Accordingly, by forming a bearing element in stack bearing from through hardened bainitic bearing steel, the stack bearing assembly has increased toughness characteristics than martensitic bearing steel and case hardened bearing steel, and has also exhibits improved wear characteristics than martensitic bearing steel and case hardened bearing steel. The through hardened bainitic bearing steel is also much easier to manufacture than case carburized bearing steel.

Having thus described the present invention in detail, it is to be appreciated and will be apparent to those skilled in the art that many physical changes, only a few of which are exemplified in the detailed description of the invention, could be made without altering the inventive concepts and principles embodied therein. It is also to be appreciated that numerous embodiments incorporating only part of the preferred embodiment are possible which do not alter, with respect to those parts, the inventive concepts and principles embodied therein.

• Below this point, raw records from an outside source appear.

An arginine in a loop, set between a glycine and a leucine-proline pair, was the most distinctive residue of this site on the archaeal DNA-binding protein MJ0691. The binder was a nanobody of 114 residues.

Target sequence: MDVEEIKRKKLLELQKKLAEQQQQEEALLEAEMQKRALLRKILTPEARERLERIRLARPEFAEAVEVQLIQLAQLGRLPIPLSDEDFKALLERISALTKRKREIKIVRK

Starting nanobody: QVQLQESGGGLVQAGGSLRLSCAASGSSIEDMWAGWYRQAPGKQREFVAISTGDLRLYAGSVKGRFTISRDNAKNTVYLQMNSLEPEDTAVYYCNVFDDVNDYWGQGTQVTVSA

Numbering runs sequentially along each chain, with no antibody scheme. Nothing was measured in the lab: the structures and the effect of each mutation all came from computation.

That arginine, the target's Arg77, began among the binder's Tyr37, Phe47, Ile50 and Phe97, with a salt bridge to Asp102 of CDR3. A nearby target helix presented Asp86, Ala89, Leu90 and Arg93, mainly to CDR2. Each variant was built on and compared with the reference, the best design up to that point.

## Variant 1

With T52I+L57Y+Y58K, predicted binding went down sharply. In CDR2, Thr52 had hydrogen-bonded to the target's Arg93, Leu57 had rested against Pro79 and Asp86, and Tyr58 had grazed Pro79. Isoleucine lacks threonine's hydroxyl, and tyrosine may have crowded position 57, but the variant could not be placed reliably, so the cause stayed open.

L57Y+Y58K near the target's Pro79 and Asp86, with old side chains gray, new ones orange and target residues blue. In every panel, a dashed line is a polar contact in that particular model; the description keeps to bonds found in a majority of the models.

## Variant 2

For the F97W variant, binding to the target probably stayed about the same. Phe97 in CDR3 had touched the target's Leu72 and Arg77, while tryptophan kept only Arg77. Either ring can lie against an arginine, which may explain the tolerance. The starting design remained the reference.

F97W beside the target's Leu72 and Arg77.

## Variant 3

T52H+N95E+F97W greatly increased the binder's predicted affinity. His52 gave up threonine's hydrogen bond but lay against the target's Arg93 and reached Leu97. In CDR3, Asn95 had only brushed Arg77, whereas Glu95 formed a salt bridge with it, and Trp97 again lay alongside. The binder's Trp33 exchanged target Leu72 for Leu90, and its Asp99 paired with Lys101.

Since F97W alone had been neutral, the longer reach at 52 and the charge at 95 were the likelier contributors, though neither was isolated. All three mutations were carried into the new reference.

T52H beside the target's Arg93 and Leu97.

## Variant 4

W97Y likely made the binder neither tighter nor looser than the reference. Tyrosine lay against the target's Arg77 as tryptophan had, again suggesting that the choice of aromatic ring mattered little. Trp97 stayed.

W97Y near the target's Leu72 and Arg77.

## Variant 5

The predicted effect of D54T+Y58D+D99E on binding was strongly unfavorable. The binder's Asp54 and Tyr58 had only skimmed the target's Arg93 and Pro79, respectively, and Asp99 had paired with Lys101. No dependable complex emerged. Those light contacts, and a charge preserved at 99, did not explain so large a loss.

The present embodiment and optional configurations are therefore to be considered in all respects as exemplary and/or illustrative and not restrictive, the scope of the invention being indicated by the appended claims rather than by the foregoing description, and all alternate embodiments and changes to this embodiment which come within the meaning and range of equivalency of said claims are therefore to be embraced therein.

Claims

1. A bearing ring comprised of 100 Cr6 bainitic steel.

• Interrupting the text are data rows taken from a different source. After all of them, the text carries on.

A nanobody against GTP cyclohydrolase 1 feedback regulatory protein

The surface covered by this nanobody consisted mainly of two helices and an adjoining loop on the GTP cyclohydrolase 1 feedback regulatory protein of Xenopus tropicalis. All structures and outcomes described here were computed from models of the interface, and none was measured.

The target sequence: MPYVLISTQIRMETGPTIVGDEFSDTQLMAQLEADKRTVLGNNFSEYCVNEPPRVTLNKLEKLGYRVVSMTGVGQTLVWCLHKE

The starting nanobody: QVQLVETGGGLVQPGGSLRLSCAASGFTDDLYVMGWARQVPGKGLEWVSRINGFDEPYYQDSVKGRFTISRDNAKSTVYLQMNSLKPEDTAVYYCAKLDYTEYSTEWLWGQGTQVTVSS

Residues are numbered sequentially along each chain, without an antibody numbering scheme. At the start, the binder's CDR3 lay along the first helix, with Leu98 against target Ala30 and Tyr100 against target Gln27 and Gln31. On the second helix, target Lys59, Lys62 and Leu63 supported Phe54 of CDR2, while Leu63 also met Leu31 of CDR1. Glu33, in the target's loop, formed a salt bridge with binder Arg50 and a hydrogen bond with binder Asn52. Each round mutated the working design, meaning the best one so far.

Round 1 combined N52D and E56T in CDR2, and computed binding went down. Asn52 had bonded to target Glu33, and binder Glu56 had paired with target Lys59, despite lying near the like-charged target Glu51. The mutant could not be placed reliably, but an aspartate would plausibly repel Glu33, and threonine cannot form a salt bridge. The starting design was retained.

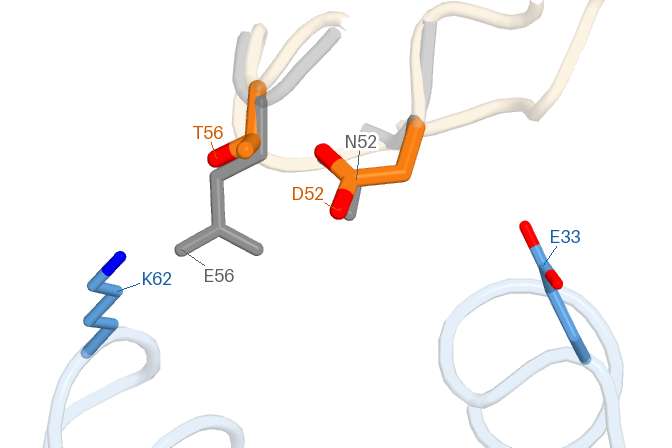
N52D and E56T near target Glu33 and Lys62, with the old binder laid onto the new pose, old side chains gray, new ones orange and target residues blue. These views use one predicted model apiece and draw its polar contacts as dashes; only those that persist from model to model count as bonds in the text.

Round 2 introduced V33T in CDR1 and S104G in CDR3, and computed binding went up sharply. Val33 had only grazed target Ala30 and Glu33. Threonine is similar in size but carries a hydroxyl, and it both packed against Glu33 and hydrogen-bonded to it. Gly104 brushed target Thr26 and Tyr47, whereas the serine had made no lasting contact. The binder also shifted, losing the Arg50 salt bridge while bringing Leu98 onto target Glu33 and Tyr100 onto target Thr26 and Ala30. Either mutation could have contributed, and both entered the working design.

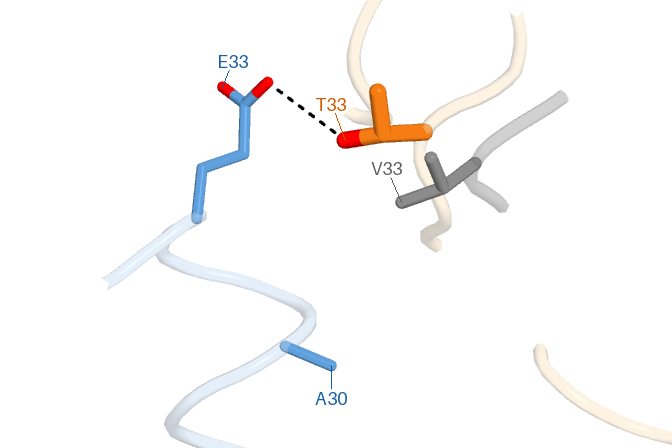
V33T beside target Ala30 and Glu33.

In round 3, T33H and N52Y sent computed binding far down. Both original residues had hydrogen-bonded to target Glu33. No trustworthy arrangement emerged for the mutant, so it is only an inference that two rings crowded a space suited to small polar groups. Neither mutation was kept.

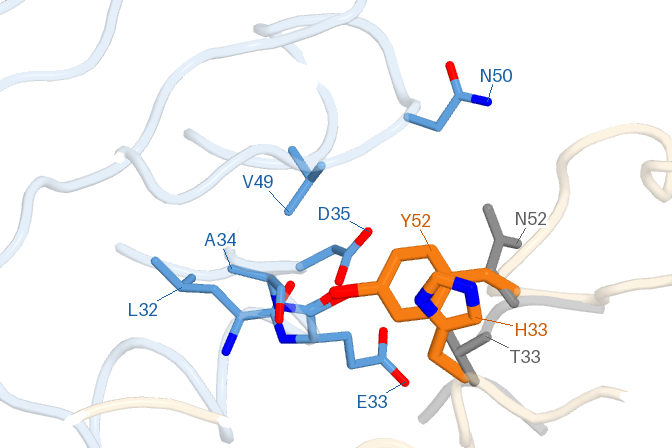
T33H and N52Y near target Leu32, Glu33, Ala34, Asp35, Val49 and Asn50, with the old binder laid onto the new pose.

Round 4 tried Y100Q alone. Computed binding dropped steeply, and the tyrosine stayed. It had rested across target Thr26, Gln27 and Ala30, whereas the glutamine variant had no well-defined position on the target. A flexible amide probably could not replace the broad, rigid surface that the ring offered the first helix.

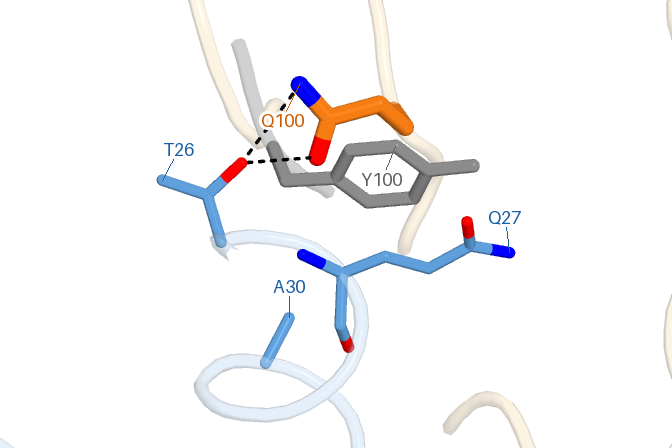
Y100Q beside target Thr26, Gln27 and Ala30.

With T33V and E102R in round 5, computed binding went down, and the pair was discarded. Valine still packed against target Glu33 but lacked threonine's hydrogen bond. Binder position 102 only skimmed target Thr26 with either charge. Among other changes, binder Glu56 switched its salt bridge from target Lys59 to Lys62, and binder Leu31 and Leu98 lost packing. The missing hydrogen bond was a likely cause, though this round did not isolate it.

2. The bearing ring of claim 1, wherein the bearing ring is a radially inner bearing ring.

3. The bearing ring of claim 1, wherein the bearing ring is a radially outer bearing ring.

4. A stack bearing ring assembly comprising:

a plurality of rolling bearing assemblies stacked adjacent to each other, each of the plurality of rolling bearing assemblies including at least one bearing ring comprised of 100 Cr6 bainitic steel.

5. The stack bearing ring assembly of claim 4, wherein a radially inner bearing ring and a radially outer bearing ring of each of the plurality of rolling bearing assemblies is comprised of 100 Cr6 bainitic steel.